Base has become the de facto home for onchain AI agents in 2026. Everywhere you look—Coinbase’s AgentKit bots, autonomous DeFi strategies, LLM-orchestrated keeper systems—they’re running on Base. With 250,000+ daily active agents and 48% of all L2 TVL, Base won the agent infrastructure race.
But here’s the problem: we just got hit with an $8,200 RPC bill for three weeks of agent testing.
I’m not complaining about the cost itself—infrastructure has value. What bothers me is that we had no way to predict it. Our test agent was designed to monitor liquidation opportunities and execute when conditions were right. During normal market conditions, it hummed along at ~500 requests per hour. Then volatility hit, and it spiked to 50,000 requests per hour for six hours straight. Our bill exploded.
Problem #1: Billing Models Designed for Humans, Not Agents
Traditional RPC pricing is built around human usage patterns: developers testing smart contracts, users checking wallet balances, dApps serving consistent traffic. Agents are fundamentally different—they make autonomous decisions that can cause 100x request spikes based on market conditions you can’t predict.
Credit-weighted pricing makes this worse. Some providers charge different rates for different RPC methods (eth_call vs eth_getLogs vs eth_subscribe). An agent that suddenly needs to scan historical events during a market event can rack up thousands of dollars in minutes. You can’t forecast agent infrastructure costs the way you budget human API usage.
Problem #2: WebSocket Reliability (Or Lack Thereof)
Agents need persistent connections for real-time data—price feeds, mempool monitoring, liquidation events. A dropped WebSocket isn’t just an annoyance; it’s a business failure. Last week, our connection to a major RPC provider dropped six times. Each drop lasted 15-90 seconds. During one of those drops, we missed a $12,000 liquidation opportunity.
Here’s the kicker: the provider’s status page showed 99.9% uptime. They were technically “up”—their HTTP endpoints worked fine. But our WebSocket event stream kept dying. When you reconnect, you have to implement recovery logic: Did we miss events during the 60-second gap? Do we query the last 50 blocks? What if the provider’s historical data lags their realtime stream?
The Paradox: We Optimized for TPS, Not Operations
Base crushes throughput. Flashblocks give us 200ms preconfirmations. We can process thousands of transactions per second. But we can’t reliably stream events to agents or predict our infrastructure costs.
It’s like building a Formula 1 race car with bicycle brakes and no fuel gauge. We focused on the sexy performance metrics (TPS! Low latency! Preconfirmations!) and ignored operational basics (stable connections, predictable billing, agent-friendly infrastructure).
What We’re Doing About It
We’re switching to flat-rate pricing—Chainstack and BlockEden both offer per-request models without method weighting.
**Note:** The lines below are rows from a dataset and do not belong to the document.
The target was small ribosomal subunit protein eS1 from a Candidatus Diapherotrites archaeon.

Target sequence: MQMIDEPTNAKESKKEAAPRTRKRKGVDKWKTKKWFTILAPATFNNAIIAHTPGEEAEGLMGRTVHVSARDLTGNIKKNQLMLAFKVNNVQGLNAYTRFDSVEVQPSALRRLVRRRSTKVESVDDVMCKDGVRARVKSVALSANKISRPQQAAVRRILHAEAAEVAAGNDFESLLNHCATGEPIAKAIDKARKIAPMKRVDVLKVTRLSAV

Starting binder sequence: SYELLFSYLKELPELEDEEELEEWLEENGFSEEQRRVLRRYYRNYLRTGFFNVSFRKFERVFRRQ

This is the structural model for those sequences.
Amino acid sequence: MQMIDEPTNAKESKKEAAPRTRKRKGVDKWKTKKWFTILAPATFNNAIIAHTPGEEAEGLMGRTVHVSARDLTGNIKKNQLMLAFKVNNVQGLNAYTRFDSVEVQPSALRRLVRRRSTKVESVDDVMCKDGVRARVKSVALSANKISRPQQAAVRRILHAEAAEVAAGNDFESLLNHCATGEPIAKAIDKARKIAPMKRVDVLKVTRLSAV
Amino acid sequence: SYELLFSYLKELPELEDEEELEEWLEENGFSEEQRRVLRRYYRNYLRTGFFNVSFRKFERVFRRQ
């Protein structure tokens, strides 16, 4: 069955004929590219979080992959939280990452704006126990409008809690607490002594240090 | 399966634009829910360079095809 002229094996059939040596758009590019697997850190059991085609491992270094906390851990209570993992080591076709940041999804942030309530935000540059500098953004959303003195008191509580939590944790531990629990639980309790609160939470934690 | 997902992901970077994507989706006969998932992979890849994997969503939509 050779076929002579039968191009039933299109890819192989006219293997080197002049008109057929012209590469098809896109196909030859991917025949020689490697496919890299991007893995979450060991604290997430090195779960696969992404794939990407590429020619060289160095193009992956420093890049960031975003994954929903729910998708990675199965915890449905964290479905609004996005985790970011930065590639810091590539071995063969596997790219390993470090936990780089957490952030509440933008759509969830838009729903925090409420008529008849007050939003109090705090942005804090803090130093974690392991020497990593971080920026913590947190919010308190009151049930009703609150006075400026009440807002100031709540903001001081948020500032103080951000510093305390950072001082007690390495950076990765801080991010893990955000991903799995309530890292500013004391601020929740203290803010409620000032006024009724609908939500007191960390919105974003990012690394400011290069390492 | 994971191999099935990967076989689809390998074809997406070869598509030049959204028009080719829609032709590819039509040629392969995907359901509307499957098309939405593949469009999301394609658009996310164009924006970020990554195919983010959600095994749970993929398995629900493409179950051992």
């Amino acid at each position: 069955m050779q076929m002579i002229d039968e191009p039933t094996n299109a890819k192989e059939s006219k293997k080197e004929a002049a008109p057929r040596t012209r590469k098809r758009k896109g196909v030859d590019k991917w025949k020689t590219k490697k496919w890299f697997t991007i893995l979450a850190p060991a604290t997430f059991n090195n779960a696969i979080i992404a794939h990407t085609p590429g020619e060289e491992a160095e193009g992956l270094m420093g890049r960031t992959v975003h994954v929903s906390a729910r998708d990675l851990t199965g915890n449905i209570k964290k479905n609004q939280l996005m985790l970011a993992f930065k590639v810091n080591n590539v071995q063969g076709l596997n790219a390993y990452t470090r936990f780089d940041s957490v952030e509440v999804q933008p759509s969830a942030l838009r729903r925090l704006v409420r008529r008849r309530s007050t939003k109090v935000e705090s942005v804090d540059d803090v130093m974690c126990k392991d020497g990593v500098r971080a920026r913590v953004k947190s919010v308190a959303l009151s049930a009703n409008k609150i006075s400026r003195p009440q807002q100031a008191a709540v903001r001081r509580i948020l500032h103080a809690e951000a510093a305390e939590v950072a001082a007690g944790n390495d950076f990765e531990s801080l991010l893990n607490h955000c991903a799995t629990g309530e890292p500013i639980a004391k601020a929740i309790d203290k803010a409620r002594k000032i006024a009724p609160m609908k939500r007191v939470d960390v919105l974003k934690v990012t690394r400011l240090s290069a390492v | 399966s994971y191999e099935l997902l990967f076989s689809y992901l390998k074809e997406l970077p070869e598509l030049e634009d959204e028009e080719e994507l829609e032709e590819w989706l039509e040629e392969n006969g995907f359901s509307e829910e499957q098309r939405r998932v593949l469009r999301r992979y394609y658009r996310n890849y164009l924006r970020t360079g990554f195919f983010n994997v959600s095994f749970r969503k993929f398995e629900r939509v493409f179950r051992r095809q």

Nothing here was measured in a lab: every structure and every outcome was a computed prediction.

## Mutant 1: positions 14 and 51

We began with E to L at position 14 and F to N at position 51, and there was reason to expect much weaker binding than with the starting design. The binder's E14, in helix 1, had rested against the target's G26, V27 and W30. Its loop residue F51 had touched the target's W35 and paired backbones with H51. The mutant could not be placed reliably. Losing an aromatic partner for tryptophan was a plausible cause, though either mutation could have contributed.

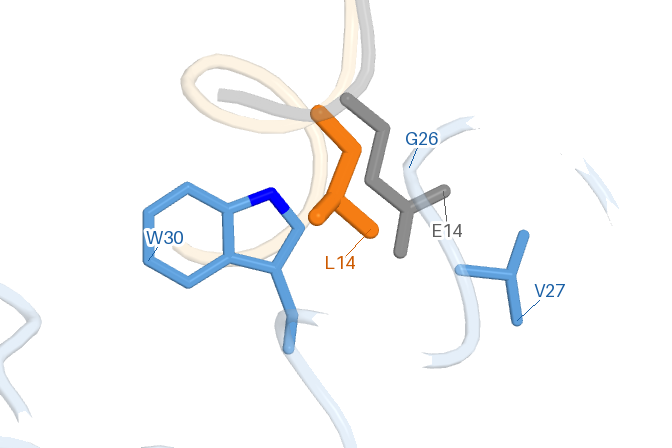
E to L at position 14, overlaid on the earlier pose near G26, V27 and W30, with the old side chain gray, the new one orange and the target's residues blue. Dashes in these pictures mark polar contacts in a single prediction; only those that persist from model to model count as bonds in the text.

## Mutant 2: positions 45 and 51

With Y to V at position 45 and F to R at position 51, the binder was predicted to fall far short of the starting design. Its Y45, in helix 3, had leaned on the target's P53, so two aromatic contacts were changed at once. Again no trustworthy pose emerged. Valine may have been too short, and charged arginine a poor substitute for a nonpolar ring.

It won’t be cheaper, but at least we can forecast it. We’re also implementing dual providers with automatic failover, adding 40% more code complexity but hopefully preventing WebSocket drops from costing us liquidations.
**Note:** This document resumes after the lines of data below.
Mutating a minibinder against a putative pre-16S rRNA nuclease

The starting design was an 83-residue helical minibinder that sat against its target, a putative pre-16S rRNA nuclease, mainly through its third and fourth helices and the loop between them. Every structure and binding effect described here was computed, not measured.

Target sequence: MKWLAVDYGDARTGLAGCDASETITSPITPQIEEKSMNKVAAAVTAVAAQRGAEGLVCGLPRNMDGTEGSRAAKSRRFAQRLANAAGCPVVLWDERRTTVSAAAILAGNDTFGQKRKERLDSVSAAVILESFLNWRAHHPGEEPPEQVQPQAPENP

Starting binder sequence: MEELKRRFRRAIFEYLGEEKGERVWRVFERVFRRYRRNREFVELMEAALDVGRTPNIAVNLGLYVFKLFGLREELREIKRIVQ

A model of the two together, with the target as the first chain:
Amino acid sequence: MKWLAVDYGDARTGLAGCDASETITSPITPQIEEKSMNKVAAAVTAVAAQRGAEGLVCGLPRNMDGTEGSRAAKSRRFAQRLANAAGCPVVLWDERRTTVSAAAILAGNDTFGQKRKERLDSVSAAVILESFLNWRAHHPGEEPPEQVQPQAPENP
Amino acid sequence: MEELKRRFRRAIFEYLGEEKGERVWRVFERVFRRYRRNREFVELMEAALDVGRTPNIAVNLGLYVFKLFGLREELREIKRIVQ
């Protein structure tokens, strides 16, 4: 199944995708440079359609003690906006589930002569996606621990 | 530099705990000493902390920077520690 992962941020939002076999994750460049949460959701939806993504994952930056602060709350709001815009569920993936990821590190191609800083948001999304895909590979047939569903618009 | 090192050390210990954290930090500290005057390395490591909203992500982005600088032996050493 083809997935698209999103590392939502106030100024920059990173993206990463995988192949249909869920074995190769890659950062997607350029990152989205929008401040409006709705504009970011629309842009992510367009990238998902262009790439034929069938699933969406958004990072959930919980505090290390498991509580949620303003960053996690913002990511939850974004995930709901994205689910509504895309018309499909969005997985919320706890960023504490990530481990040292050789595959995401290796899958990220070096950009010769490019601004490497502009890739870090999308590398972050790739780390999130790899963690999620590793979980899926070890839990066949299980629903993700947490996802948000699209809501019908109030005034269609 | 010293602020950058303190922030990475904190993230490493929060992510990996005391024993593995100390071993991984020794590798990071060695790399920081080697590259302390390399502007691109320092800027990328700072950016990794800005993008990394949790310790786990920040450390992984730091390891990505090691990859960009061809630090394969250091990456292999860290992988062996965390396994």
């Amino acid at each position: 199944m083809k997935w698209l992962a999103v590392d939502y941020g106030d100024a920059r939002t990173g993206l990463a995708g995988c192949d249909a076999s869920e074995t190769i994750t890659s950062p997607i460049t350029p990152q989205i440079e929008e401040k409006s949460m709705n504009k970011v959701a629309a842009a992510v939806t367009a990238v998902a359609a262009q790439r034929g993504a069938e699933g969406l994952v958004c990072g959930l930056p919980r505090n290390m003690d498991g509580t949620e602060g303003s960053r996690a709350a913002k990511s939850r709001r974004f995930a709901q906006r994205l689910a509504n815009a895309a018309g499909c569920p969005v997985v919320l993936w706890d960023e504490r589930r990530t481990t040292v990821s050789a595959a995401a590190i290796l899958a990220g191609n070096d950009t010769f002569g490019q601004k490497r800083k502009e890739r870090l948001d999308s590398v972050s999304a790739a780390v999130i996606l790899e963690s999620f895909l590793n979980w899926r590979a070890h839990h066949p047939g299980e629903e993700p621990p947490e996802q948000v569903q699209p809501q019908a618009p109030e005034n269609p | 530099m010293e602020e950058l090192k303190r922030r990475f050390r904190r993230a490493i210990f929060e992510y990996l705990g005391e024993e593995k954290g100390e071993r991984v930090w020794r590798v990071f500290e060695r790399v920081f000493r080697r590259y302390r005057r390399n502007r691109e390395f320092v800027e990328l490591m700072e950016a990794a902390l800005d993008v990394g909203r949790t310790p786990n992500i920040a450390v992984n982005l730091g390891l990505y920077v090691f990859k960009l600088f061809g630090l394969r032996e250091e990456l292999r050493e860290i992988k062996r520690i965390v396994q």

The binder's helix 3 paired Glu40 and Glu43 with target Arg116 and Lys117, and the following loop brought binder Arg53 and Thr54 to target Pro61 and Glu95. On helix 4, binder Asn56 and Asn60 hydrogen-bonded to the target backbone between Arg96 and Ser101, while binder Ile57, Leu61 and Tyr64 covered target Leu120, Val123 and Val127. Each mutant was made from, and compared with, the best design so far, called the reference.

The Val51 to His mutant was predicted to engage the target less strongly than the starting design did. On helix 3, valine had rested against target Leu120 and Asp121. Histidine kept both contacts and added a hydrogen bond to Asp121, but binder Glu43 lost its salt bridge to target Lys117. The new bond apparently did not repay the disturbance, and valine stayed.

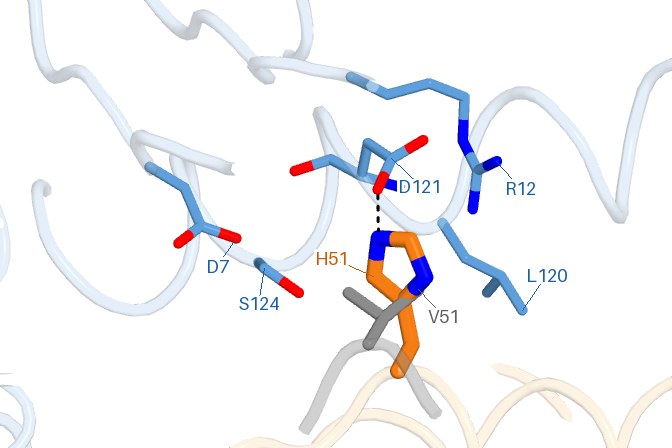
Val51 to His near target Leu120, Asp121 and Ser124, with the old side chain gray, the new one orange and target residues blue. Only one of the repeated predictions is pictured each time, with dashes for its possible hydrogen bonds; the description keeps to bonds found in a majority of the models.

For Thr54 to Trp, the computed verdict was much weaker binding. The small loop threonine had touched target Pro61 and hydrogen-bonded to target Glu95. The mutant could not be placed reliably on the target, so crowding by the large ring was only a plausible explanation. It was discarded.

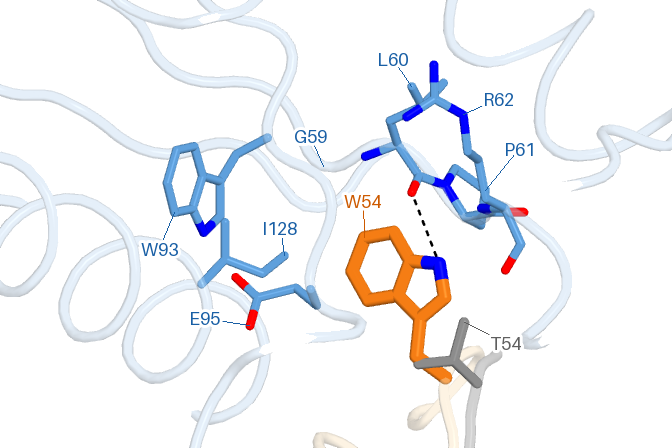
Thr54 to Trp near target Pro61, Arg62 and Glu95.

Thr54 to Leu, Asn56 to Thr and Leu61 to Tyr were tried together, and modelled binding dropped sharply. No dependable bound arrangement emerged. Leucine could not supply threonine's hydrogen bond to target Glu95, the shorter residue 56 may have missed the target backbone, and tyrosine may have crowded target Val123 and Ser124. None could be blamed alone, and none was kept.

We’re building internal monitoring—RPS percentiles, cost-per-agent tracking, WebSocket uptime metrics. Stuff that should have been built into provider dashboards but isn’t.
The Question
Did we scale transaction throughput without solving infrastructure fundamentals?
Solana’s AI Agent Hackathon in February (21,000 agents, 38 million transactions in 10 days) showed that agents can work at massive scale. But they also had sub-second finality and sub-cent fees, which simplifies agent economics significantly.
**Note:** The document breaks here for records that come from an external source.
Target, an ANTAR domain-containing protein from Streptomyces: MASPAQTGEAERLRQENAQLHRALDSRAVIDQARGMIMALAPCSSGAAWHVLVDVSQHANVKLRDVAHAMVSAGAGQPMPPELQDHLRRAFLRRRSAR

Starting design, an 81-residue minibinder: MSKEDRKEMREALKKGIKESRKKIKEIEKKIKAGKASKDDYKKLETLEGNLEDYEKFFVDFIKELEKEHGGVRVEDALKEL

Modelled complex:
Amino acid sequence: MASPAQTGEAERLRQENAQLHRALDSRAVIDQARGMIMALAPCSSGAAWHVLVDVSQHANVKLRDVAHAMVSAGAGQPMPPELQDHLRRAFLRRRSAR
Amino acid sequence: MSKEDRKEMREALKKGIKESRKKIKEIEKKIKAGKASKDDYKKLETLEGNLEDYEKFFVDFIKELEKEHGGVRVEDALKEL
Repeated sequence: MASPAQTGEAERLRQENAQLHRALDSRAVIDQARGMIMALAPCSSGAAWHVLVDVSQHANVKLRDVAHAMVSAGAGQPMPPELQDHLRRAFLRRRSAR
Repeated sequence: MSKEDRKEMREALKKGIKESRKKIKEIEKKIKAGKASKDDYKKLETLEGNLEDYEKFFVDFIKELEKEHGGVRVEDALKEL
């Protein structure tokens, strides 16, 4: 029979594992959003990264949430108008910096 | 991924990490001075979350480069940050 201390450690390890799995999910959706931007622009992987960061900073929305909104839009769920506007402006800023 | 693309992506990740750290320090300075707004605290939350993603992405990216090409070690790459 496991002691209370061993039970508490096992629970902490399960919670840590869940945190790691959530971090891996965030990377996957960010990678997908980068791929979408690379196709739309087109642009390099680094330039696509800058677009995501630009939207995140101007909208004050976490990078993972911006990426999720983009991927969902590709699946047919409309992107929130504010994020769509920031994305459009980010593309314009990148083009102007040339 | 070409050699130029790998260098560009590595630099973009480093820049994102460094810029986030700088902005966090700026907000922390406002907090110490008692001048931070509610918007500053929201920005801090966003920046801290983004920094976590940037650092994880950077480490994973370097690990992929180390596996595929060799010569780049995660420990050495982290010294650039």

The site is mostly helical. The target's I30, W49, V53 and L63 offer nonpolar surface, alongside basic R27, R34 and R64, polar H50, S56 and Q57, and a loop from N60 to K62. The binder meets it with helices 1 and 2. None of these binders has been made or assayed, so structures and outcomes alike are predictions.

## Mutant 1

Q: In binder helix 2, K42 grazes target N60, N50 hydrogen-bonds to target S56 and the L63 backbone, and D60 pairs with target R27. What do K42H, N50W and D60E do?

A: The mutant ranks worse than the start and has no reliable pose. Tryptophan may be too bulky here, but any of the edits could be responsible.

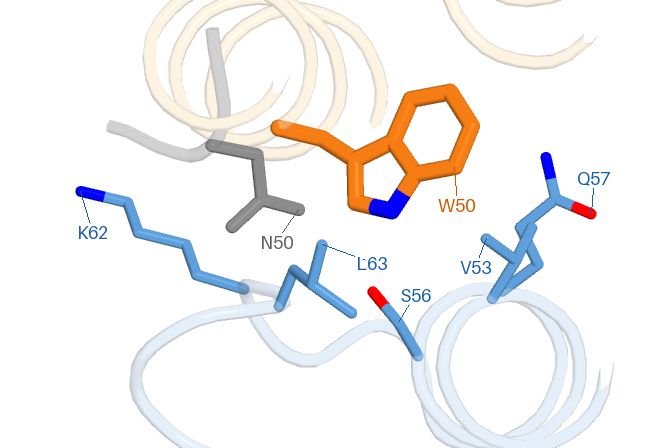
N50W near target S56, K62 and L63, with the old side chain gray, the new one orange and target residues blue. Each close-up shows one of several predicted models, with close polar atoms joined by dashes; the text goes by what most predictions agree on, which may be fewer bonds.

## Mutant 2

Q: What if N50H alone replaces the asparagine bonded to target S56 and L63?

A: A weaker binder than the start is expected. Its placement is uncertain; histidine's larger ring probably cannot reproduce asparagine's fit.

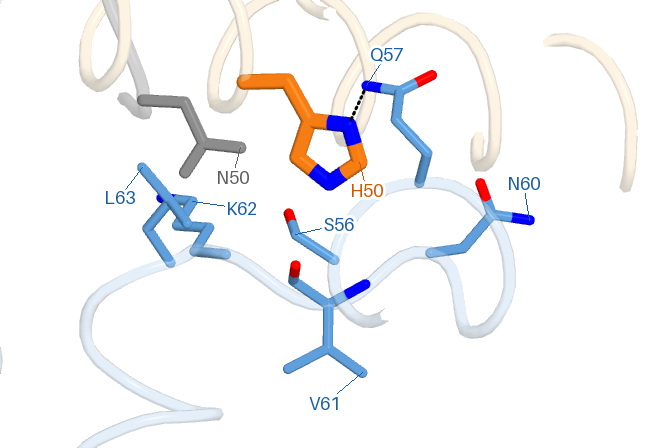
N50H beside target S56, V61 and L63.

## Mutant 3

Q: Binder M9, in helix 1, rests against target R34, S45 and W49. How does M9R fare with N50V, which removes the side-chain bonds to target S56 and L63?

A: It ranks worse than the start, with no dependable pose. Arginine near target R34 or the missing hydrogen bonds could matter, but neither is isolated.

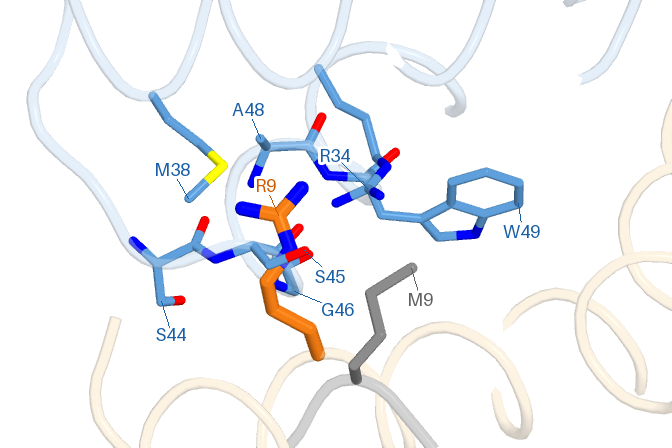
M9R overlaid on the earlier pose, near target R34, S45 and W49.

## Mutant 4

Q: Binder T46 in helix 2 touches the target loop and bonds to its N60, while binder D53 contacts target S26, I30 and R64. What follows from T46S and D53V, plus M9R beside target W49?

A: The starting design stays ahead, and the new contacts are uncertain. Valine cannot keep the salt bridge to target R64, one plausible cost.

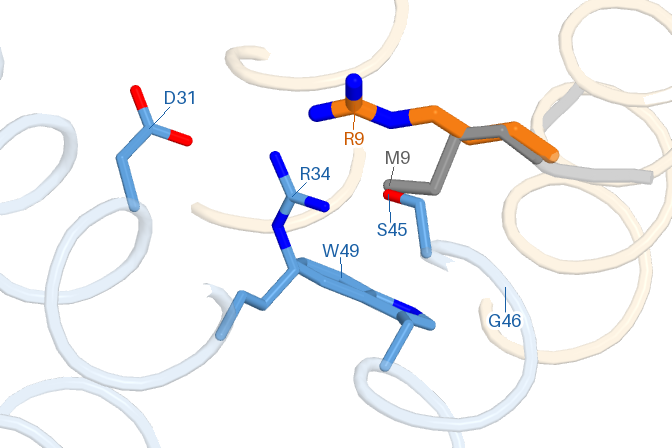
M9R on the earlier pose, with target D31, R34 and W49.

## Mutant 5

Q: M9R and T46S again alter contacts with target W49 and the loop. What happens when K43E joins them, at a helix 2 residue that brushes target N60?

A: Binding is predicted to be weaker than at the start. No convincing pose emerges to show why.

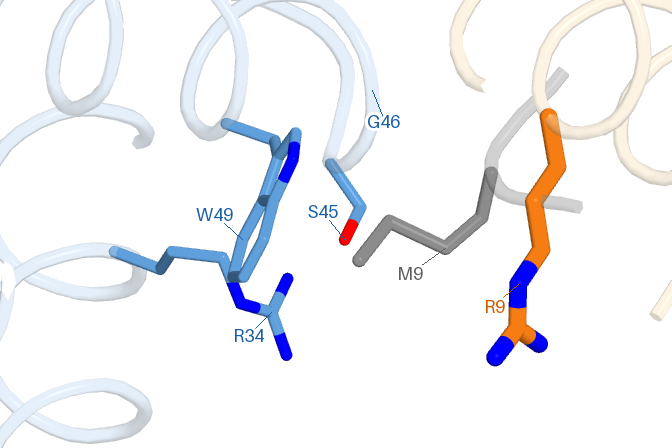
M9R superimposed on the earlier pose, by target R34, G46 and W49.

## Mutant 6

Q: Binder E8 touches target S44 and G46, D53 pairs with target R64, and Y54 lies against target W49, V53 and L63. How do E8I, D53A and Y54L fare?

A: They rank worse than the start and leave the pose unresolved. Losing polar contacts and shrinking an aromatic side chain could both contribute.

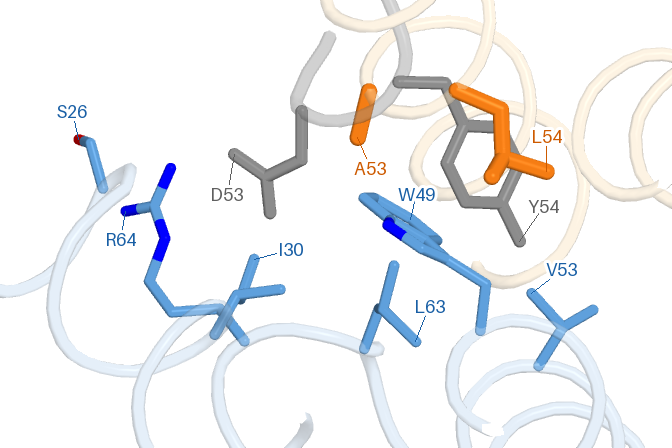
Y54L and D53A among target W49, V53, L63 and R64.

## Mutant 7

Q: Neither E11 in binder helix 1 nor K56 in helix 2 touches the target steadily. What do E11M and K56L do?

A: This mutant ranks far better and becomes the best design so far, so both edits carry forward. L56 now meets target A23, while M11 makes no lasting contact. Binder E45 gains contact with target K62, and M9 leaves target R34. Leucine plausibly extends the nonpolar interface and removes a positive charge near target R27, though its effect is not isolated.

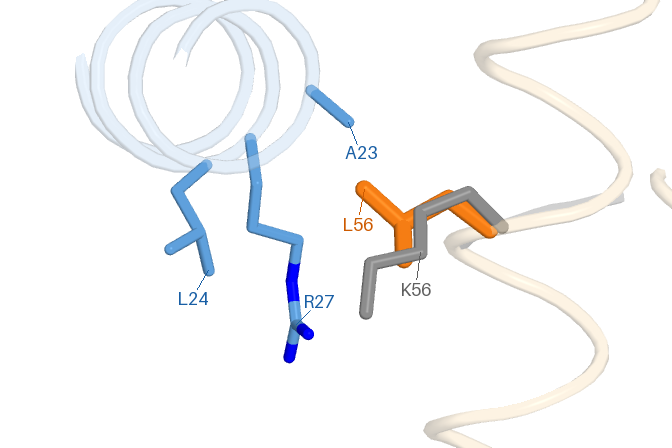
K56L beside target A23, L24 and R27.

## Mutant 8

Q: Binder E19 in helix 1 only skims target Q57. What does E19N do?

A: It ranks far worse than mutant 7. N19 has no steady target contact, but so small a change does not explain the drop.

Base has the advantage of the EVM ecosystem and established DeFi protocols. But if we want agents to be production-ready—not just hackathon demos—we need infrastructure that’s built for autonomous, bursty, unpredictable workloads.
Should protocols prioritize agent-specific infrastructure (dedicated WebSocket pools, flat billing models, agent-optimized rate limits) before pushing mass adoption? Or is this just growing pains that’ll get solved as the market matures?
How are other builders handling this? What’s your agent’s request-to-revenue ratio? Are your WebSocket connections stable? What percentage of agent revenue goes to RPC costs?
I want to believe Base is the right foundation for onchain agents. But right now, it feels like we’re building skyscrapers on sand.